We measured the experimental treatments using four dichotomous variables: country (US = 0, China = 1), ethnicity (Anglo-Saxon name = 0, Chinese name = 1), institution status (high status university = 0, lower status university = 1), and gender (masculine coded name = 0 and feminine coded name = 1). In addition, all statistical models included five dichotomous variables to adjust for scientific field and publication outlet (Table S3).

Our preregistered dependent variable is a binary measure of data-sharing willingness. This measure is based on a systematic coding of participants’ email responses (respondents did not share data nor indicate willingness to share data = 0, respondents shared data or indicated willingness to share data = 1). Two authors systematically coded all responses. The codebook (Table S4) was first tested by coding 10% of the sample. The pilot phase was repeated, and the codebook was further adjusted, until coding reliability measures reached a satisfactory level (Kappa coefficient ≥ 0.8). In the manual coding, the coders were blinded to the treatments.

As a second outcome (not registered), we measured whether participants responded to our data requests or not (non-response = 0, response = 1). This outcome measure is widely used in previous email-based correspondence tests57. As opposed to data-sharing willingness, our measure of email responses did not involve any coding of textual content and can thus be viewed as a more objective indicator of bias in data sharing.

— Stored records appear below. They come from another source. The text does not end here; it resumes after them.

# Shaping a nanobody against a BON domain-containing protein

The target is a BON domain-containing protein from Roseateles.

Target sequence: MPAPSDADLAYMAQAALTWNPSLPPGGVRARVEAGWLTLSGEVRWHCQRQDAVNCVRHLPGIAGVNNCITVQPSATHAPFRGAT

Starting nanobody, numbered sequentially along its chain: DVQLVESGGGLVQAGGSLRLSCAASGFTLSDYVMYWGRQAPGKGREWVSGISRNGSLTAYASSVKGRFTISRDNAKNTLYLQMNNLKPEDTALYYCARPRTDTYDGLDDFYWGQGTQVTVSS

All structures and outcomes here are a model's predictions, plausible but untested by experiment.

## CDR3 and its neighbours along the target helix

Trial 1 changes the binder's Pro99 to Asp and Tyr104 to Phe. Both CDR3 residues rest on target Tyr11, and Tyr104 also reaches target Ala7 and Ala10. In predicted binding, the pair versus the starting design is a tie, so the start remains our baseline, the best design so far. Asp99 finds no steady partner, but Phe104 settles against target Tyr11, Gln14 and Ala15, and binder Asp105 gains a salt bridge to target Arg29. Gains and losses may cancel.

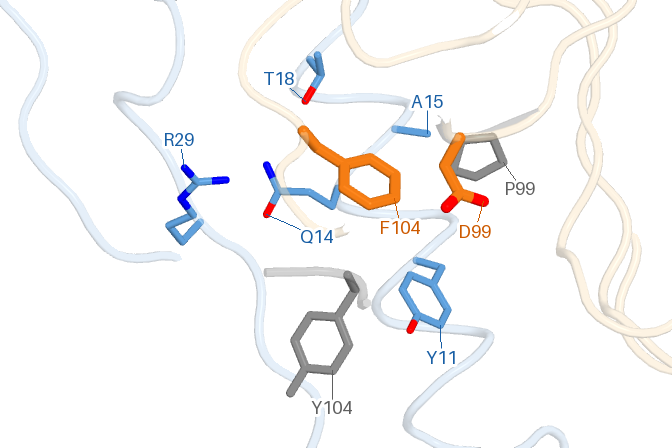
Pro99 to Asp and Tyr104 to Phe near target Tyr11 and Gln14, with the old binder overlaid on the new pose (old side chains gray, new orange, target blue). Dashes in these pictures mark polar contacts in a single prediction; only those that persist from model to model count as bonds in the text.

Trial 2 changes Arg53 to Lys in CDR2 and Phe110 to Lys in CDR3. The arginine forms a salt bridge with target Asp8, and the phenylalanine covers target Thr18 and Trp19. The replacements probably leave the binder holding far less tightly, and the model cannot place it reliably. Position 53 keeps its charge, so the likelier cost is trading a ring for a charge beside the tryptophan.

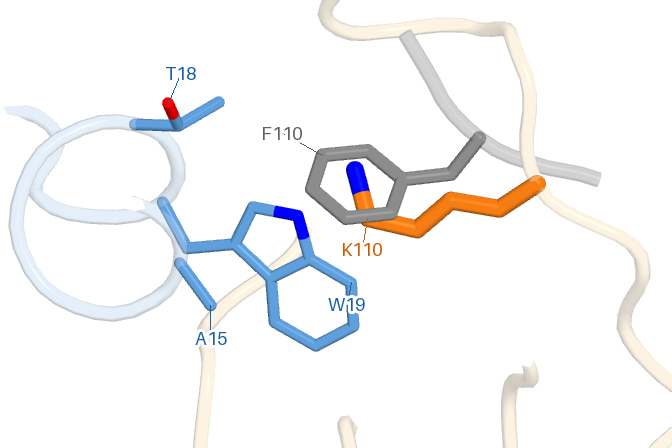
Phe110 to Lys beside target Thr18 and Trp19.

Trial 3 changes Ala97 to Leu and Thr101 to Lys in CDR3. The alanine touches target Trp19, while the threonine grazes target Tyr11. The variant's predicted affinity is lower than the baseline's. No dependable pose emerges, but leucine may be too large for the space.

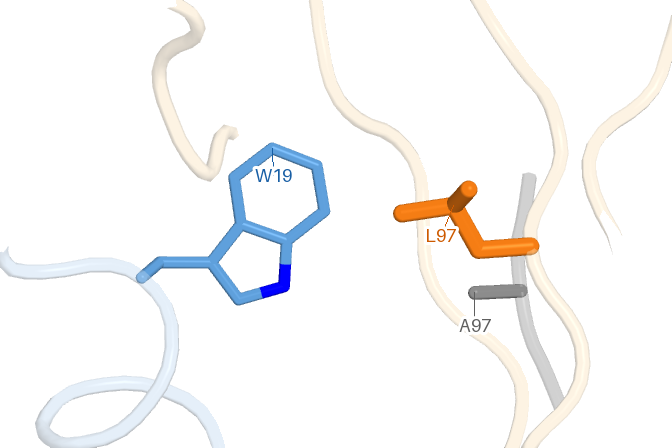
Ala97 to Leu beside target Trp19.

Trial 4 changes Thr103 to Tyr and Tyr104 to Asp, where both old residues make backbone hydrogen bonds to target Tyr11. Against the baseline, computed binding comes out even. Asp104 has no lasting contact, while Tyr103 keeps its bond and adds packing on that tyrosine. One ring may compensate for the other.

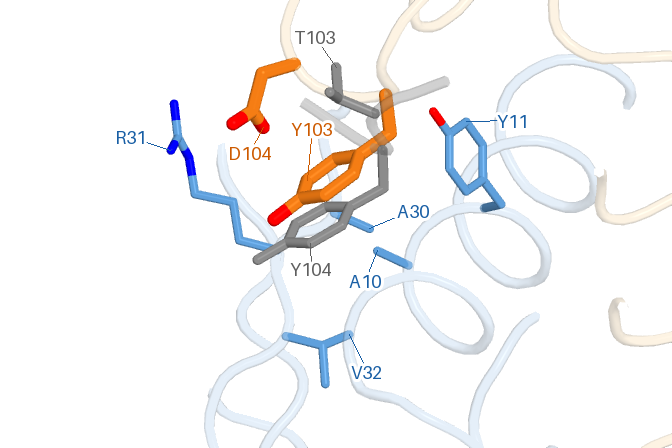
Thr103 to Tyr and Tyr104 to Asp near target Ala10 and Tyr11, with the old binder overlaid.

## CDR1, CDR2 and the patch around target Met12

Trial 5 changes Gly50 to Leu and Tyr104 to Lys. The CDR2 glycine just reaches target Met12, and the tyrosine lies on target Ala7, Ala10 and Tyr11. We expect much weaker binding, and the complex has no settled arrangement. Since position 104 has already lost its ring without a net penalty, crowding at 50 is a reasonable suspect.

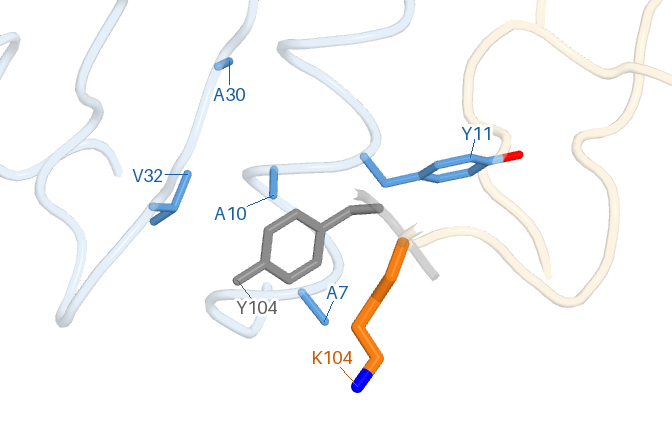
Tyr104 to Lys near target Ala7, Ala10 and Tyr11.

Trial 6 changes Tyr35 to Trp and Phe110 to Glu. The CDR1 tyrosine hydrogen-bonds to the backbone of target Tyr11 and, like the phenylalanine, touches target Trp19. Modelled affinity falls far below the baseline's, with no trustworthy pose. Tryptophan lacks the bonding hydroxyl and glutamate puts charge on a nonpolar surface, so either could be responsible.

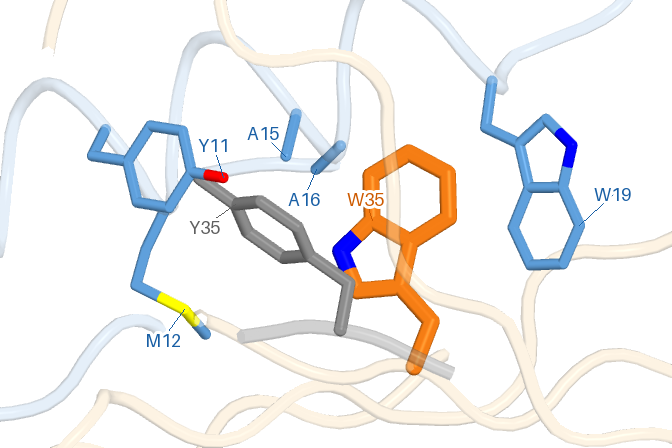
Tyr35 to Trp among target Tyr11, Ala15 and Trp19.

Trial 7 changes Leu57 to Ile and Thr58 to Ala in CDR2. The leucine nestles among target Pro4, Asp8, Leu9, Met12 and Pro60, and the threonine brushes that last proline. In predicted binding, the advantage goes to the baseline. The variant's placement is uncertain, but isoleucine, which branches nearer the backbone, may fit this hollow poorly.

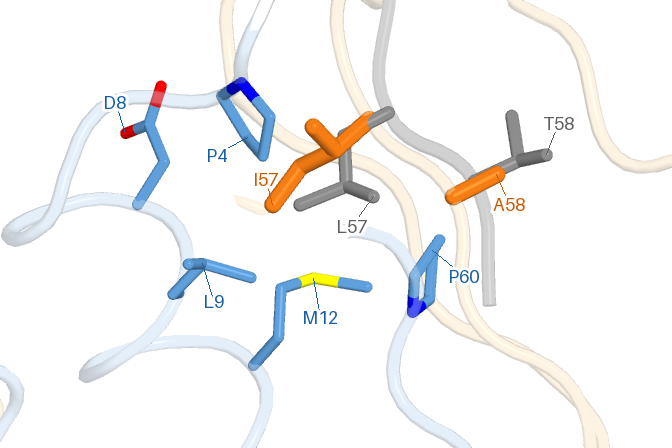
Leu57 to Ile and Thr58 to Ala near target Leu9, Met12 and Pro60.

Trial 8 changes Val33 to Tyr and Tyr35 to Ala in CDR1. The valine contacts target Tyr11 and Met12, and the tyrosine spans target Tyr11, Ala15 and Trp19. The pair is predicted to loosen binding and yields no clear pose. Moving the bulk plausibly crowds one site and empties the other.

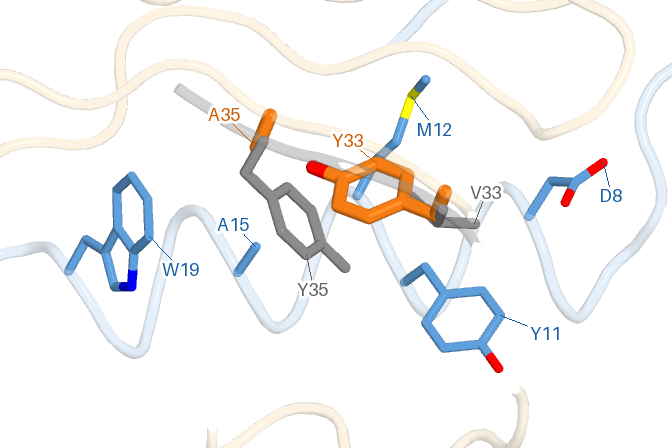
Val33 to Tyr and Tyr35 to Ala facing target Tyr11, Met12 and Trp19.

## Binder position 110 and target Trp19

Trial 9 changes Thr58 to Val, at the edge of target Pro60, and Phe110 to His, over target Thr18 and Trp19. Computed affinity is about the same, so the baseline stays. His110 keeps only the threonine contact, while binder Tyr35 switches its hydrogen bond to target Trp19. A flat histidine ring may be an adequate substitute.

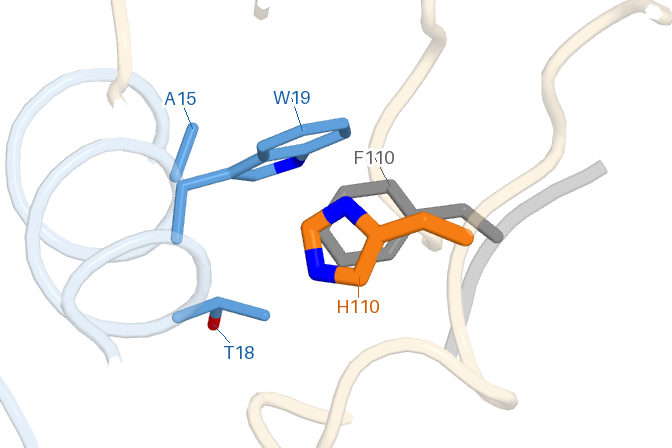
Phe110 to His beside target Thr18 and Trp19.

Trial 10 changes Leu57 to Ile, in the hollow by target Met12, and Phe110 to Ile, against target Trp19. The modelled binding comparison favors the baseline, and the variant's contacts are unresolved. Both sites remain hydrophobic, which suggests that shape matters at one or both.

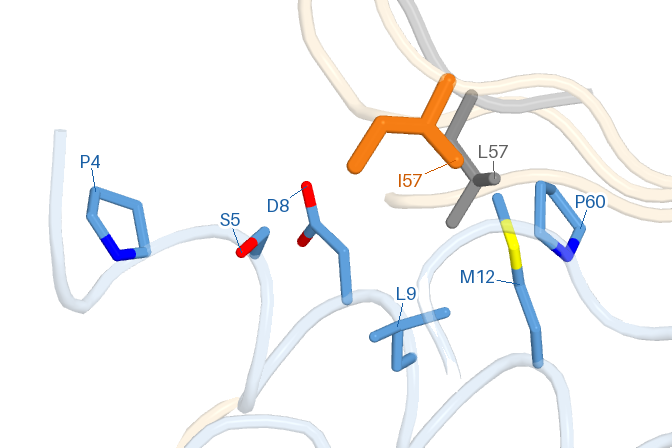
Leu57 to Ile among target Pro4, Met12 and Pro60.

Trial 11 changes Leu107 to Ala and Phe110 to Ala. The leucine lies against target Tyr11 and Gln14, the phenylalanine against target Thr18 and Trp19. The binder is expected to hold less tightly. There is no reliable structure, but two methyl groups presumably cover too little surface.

In accordance with our registered analysis plan, we measured and reported the dependent variables in two ways. In one case, we excluded all unopened emails from the analysis. In the results section, we refer to this sample as the sample of “opened emails”. In the other case, we included unopened emails and coded them as indicating unwillingness to share data or non-responses. In the results section, we refer to this sample as the “full sample”. Given that all participants in the sample of opened emails have been directly exposed to a treatment, we would expect the treatment effects to be larger for this sample. In contrast, given that some participants in the full sample were not directly exposed to a treatment, we would expect the noise-to-signal ratio to be larger and the treatment effects to be smaller for this sample. Thus, while the sample of opened emails gets us closer to the direct effect of the treatments, the full sample gives us a better sense of the real-world disadvantages associated with a given treatment. Due to a minor error in our email management, responses to one of the treatment emails were associated with an alias during the first wave of data collection. Specifically, participant responses to emails sent from Yadan Xing were forwarded to a different alias address with a similar manipulation condition. Only two participants noticed this issue in their responses, but nonetheless positively engaged with our request. The rest of the respondents exposed to this error either responded to the alias email while addressing their message to Yadan (e.g., “Dear Yadan”) or responded directly to the correct email manipulation. Based on this evidence, we find it reasonable to assume that the vast majority of respondents exposed to the error either did not notice the issue or perceived it to be irrelevant. This mistake was corrected in the follow-up email addressed to all recipients who did not respond to the first email. Table S5 presents the response rates across treatments for the first and the second wave. The treatment including the alias mistake (Yadan Xing) had the highest response rate of the four treatment emails after wave one. Note also that our main findings concerning a bias in responsiveness and data-sharing willingness (Figs. 1,4) pertain to the male Chinese treatment (Jiashi Zhang) and not the female Chinese treatment (Yadan Xing).

Statistical analyses

Given that no participants in our study were exposed to the putatively Anglo-Saxon treatments located in China, we estimated two groups of linear probability models. In one group, we estimated the direct effects of gender, ethnicity and institution prestige on data sharing and email responses among participants exposed to treatments affiliated with US universities (Fig. 1 and S5). In another group, we estimated the direct effects of gender, country-location, and institution prestige on data-sharing willingness among putatively Chinese treatments located in the US and China (Fig. 2 and S6). Despite the unidirectional nature of our hypotheses, we report all outcomes with two-directional 95% and 99% confidence intervals.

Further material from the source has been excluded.